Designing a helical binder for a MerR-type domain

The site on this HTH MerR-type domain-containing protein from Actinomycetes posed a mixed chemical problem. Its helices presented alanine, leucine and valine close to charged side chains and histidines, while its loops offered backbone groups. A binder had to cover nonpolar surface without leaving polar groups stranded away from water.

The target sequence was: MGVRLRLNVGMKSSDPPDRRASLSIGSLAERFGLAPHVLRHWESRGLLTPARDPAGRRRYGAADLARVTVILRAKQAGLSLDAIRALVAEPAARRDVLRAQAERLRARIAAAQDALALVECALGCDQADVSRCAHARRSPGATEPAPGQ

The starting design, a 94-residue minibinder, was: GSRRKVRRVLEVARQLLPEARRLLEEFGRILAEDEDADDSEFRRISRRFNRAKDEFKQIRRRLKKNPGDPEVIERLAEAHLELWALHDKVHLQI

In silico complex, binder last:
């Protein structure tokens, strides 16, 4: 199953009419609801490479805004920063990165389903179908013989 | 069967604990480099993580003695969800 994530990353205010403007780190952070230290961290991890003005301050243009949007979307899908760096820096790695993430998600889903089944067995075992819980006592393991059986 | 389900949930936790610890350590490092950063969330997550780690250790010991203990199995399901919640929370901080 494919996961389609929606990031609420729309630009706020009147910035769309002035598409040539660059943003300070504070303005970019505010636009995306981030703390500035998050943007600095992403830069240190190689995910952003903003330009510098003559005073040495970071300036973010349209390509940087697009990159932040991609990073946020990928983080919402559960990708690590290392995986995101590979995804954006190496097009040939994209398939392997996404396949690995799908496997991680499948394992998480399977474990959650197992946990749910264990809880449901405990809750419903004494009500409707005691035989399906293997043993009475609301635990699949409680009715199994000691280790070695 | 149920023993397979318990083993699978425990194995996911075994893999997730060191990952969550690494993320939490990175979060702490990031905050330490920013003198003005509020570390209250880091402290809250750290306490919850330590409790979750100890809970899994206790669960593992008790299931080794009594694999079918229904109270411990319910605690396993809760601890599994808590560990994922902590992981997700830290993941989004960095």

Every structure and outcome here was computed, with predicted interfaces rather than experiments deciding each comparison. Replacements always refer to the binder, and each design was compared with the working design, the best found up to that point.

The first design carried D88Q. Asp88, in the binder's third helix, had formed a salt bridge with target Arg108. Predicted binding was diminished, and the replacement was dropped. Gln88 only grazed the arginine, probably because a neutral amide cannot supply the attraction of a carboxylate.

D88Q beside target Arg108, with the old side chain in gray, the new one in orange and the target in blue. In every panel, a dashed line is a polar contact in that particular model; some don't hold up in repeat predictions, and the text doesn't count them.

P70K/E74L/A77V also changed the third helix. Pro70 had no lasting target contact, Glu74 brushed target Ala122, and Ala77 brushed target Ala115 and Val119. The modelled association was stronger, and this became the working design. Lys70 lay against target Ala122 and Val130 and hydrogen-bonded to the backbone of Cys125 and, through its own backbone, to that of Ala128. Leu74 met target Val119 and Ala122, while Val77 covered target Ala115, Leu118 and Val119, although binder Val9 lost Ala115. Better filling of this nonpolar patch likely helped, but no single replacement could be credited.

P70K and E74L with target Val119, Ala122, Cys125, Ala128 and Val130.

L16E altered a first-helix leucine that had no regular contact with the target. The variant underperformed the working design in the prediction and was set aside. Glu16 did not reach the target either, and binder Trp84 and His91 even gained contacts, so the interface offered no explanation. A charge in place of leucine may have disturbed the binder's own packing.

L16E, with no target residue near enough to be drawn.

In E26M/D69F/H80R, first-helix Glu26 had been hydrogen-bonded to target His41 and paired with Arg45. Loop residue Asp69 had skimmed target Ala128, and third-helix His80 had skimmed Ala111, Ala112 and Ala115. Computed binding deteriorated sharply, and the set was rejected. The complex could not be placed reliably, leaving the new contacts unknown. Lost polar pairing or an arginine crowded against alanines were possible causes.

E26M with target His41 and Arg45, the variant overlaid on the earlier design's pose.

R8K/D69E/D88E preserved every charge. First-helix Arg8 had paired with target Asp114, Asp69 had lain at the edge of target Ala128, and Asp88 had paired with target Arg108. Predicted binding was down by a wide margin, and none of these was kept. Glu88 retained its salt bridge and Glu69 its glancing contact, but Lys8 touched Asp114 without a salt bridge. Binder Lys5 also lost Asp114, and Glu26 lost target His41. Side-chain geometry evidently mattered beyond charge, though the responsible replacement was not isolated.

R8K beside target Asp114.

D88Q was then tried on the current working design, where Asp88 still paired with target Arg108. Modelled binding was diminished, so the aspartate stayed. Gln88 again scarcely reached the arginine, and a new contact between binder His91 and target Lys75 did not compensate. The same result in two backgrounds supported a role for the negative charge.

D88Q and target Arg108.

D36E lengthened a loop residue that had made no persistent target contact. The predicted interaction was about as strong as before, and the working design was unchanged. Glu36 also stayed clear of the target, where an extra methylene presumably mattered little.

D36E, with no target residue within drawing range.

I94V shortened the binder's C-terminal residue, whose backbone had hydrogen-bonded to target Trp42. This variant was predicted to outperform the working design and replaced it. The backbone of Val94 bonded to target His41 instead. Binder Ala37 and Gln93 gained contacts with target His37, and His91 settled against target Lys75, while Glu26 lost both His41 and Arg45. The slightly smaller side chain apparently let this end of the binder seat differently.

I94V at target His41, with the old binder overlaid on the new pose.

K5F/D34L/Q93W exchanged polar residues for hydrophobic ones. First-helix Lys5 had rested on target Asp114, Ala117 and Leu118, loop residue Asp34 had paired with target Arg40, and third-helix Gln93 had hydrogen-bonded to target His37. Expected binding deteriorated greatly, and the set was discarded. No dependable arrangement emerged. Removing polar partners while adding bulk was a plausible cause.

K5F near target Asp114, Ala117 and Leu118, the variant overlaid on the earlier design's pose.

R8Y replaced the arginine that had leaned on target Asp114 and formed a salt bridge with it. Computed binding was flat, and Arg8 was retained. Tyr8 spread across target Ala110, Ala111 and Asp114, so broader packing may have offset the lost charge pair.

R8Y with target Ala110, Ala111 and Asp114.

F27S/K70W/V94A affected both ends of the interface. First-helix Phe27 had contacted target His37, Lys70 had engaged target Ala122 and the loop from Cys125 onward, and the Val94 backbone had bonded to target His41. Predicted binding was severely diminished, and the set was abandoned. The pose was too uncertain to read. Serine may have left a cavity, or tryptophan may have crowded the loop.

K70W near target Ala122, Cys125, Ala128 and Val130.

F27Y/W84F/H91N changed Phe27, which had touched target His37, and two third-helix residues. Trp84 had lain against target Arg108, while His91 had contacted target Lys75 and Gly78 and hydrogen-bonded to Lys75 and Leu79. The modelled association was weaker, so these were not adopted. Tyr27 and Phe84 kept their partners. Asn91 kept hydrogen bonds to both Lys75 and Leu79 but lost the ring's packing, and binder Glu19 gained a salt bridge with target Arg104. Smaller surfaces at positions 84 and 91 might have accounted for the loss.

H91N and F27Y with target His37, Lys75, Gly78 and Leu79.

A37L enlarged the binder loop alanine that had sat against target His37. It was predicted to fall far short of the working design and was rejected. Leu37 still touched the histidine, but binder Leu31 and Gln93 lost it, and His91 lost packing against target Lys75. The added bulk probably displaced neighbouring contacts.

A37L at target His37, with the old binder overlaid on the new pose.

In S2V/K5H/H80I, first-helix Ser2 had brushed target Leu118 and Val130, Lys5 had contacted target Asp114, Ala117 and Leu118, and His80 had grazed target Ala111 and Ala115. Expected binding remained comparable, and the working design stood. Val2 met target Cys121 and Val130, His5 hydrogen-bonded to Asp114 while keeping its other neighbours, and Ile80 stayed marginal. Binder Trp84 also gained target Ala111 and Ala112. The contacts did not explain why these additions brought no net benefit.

◆ **The problem**: A single number is requested: the count of lines in the data that hold "earlier".

◆ **Reply to the task**: 2